--- Task item ---
Only the lines below from the one that contains "Colleague: It is predicted" through the one that contains "Scientist: And W98F alone?" should appear in your answer, exact and without pictures.

--- Dataset items ---
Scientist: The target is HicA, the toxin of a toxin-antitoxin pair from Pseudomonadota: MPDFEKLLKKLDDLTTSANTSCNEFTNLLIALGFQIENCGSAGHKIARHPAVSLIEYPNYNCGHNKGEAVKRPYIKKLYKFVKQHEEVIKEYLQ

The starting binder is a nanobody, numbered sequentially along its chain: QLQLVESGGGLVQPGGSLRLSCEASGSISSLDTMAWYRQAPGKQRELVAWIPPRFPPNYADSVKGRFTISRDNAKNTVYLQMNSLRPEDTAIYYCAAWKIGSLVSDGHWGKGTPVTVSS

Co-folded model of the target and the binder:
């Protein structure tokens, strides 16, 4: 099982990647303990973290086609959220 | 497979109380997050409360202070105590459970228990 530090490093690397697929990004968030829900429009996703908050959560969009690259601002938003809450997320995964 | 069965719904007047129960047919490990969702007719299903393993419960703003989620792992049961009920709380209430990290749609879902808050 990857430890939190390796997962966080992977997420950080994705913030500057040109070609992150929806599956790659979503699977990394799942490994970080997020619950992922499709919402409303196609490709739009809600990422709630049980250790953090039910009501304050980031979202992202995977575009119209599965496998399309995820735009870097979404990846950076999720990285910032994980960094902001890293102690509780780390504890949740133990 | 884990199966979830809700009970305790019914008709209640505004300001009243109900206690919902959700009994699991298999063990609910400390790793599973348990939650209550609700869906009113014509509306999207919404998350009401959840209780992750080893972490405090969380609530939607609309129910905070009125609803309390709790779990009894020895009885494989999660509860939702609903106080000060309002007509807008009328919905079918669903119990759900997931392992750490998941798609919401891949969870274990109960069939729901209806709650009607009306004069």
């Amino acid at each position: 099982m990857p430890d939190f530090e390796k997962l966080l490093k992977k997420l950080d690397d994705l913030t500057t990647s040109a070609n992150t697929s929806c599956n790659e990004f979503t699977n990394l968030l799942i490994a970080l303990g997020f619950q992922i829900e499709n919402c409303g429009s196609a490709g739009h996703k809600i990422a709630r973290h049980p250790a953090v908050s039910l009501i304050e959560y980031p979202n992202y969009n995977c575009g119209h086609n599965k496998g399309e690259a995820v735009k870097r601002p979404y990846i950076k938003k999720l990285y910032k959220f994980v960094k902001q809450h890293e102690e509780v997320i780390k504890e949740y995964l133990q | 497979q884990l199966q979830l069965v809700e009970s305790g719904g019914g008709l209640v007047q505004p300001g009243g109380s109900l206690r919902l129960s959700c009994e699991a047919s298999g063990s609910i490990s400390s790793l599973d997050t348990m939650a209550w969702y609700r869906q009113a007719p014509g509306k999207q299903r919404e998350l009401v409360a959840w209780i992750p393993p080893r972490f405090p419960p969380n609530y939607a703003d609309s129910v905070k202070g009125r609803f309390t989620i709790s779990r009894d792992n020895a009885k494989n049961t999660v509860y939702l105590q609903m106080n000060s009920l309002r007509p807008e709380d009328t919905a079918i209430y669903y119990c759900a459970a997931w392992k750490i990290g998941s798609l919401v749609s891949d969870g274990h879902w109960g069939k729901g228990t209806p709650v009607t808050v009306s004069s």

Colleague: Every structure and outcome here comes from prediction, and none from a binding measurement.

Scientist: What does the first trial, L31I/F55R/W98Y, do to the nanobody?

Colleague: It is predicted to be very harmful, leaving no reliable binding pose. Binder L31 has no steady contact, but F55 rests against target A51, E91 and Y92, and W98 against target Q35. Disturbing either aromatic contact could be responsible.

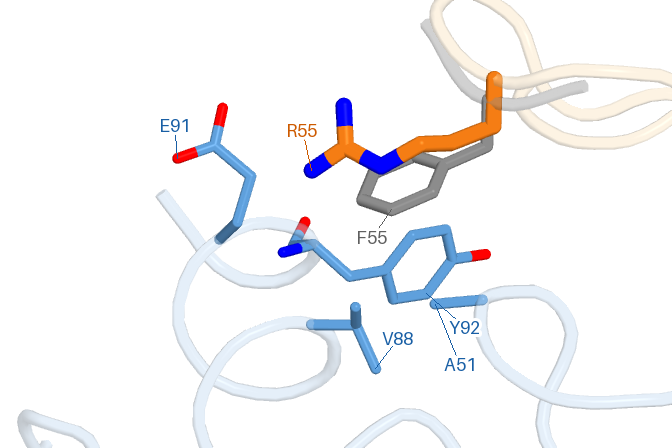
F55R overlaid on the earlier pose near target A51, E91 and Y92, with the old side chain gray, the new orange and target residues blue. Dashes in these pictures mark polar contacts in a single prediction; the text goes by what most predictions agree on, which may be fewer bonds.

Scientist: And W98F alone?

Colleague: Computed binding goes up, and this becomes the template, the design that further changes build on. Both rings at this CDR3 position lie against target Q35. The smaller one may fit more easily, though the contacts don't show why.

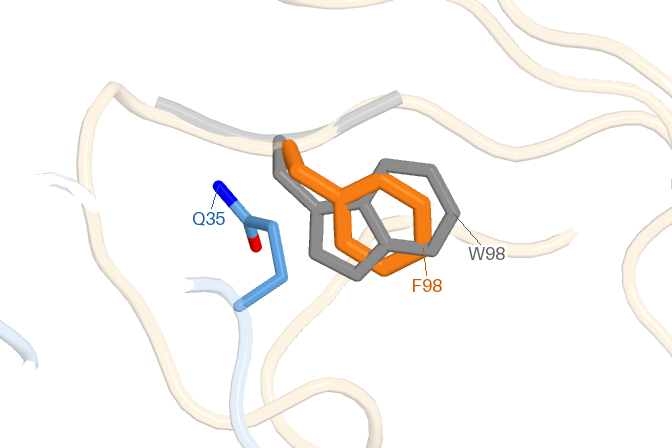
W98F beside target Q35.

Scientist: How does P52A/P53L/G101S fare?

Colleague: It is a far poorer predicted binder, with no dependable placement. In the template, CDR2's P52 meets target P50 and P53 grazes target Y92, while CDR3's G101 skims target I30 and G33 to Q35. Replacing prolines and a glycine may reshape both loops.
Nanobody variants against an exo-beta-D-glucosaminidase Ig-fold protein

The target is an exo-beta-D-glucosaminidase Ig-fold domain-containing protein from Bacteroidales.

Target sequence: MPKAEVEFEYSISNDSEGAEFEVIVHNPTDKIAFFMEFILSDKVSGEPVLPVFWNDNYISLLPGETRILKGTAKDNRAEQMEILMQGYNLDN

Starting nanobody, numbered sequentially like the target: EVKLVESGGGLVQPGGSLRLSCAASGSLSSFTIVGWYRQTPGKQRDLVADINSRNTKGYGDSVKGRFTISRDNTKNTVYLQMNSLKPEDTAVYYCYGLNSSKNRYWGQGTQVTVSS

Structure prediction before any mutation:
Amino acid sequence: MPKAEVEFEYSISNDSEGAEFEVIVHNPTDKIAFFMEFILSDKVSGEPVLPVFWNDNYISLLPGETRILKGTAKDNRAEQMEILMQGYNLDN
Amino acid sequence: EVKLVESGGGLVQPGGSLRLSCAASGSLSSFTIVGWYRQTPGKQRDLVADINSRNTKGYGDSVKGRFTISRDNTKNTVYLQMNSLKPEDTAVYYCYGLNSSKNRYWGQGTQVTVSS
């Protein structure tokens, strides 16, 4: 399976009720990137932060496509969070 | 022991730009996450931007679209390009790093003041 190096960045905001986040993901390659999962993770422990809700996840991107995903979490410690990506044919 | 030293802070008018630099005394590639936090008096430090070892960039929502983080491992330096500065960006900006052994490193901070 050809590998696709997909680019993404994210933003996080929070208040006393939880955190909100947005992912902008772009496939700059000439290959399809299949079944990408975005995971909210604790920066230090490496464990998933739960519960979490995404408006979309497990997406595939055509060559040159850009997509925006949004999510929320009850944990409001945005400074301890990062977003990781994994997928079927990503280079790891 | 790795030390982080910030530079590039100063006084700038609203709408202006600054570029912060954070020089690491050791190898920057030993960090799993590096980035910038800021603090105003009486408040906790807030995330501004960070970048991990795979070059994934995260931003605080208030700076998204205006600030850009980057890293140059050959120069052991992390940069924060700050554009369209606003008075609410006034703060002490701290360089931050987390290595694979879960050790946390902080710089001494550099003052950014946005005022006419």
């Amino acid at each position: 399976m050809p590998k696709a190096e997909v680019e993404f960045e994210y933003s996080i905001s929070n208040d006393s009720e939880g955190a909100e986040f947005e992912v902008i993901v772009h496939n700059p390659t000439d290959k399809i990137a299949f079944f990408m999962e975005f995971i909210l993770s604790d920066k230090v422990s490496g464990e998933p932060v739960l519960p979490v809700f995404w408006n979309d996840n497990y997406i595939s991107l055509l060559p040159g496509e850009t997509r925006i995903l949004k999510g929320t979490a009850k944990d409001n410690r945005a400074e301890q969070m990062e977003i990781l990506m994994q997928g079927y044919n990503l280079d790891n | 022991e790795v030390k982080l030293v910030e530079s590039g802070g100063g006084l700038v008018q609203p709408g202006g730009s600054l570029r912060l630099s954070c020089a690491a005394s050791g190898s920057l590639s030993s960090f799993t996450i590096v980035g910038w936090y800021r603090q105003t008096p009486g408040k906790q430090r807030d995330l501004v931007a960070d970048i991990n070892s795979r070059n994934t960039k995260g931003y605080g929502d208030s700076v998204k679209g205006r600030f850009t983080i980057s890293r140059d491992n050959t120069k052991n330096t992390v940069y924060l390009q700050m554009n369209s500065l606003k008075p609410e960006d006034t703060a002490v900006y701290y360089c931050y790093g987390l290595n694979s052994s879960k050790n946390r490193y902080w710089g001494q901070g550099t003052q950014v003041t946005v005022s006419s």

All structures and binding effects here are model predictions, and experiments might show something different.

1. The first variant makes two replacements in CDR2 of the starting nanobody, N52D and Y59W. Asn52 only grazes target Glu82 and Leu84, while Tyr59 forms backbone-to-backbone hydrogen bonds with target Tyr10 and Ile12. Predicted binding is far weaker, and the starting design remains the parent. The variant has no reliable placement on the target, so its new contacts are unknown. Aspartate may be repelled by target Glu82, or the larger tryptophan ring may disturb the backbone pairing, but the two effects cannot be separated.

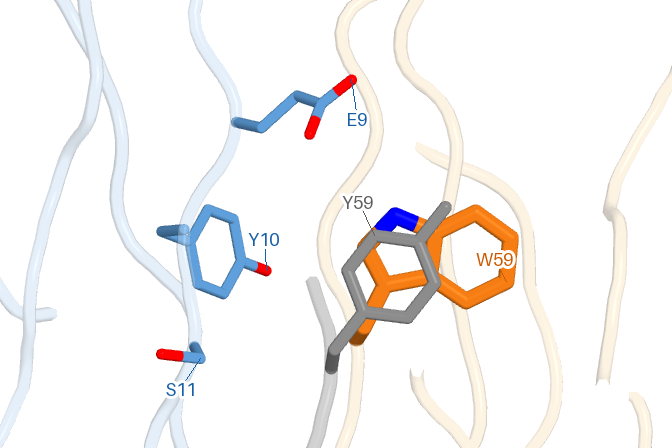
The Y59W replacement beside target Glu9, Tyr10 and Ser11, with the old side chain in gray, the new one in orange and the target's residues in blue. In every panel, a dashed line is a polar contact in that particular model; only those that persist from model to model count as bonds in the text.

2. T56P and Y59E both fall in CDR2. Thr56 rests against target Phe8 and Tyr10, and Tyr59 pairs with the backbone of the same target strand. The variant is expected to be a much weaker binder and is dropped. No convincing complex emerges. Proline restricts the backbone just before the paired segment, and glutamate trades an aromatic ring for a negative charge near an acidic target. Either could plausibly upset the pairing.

--- Task output ---
Colleague: It is predicted to be very harmful, leaving no reliable binding pose. Binder L31 has no steady contact, but F55 rests against target A51, E91 and Y92, and W98 against target Q35. Disturbing either aromatic contact could be responsible.

F55R overlaid on the earlier pose near target A51, E91 and Y92, with the old side chain gray, the new orange and target residues blue. Dashes in these pictures mark polar contacts in a single prediction; the text goes by what most predictions agree on, which may be fewer bonds.

Scientist: And W98F alone?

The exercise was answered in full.